Search the listing below for the word "contacts", and copy every line in which it turns up.

INPUT DATA: Begin

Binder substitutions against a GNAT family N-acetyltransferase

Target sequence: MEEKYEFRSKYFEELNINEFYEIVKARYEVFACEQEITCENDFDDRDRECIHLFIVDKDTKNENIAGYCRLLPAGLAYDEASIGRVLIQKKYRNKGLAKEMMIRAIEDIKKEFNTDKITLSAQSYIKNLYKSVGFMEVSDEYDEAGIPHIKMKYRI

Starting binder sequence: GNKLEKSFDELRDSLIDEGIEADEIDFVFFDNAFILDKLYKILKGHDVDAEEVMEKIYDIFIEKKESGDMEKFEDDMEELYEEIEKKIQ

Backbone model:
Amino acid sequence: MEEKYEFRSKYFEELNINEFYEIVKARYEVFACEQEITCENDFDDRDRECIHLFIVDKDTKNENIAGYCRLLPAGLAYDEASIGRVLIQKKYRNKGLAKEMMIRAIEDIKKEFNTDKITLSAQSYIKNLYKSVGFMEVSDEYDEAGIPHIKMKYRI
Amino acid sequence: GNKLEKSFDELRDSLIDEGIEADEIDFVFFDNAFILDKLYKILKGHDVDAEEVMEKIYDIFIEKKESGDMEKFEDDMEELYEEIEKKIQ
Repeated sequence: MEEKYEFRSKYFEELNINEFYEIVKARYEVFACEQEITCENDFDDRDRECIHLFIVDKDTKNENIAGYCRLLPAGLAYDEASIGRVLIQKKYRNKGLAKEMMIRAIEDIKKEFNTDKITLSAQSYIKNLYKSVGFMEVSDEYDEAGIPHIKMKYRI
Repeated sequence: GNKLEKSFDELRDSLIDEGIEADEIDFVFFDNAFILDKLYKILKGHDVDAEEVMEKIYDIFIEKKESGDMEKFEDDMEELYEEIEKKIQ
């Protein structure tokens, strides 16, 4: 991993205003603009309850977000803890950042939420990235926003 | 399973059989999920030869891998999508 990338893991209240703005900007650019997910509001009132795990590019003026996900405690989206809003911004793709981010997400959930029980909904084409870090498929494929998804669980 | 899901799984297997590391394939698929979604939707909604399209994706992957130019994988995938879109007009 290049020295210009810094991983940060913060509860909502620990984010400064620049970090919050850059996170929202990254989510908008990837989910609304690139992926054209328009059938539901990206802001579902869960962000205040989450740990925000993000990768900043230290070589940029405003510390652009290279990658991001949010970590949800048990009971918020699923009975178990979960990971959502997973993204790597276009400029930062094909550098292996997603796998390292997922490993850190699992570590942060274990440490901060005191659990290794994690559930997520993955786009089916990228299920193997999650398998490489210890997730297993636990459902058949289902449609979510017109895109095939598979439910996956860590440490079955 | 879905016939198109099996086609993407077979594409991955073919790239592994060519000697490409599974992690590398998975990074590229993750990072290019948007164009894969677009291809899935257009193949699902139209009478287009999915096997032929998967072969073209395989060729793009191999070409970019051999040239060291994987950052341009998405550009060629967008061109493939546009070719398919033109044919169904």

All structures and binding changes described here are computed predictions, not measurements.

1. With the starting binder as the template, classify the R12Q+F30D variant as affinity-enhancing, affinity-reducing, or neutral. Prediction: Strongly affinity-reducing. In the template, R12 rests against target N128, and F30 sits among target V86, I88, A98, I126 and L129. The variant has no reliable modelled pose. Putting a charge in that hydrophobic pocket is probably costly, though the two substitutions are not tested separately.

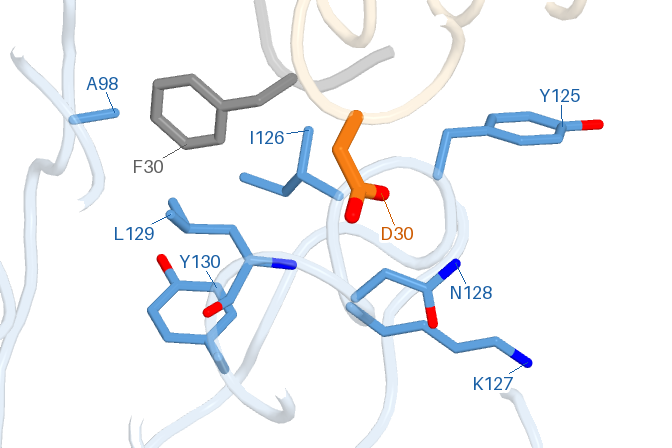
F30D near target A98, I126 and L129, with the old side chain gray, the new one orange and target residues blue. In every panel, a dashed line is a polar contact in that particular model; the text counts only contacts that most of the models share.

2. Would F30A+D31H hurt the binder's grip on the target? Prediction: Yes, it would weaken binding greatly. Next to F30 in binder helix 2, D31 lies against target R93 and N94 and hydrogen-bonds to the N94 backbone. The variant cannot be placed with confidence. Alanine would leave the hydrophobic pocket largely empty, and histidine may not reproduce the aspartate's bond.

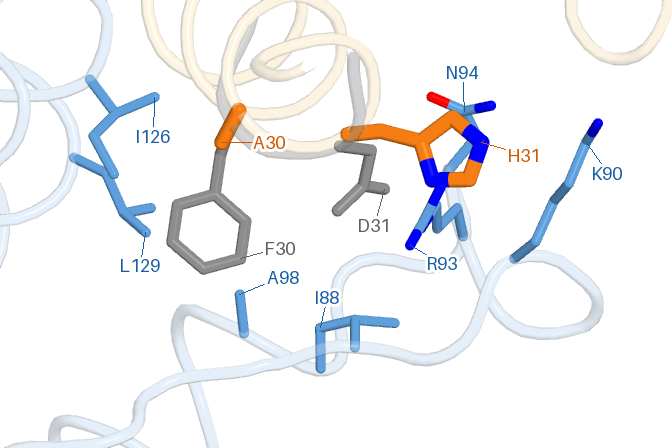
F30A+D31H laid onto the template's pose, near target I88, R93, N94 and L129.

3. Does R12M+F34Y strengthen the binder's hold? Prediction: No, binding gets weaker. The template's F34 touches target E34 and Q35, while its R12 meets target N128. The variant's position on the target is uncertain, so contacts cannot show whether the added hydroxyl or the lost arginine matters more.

INPUT DATA: End

## COMPLETED TASK
F30D near target A98, I126 and L129, with the old side chain gray, the new one orange and target residues blue. In every panel, a dashed line is a polar contact in that particular model; the text counts only contacts that most of the models share.
3. Does R12M+F34Y strengthen the binder's hold? Prediction: No, binding gets weaker. The template's F34 touches target E34 and Q35, while its R12 meets target N128. The variant's position on the target is uncertain, so contacts cannot show whether the added hydroxyl or the lost arginine matters more.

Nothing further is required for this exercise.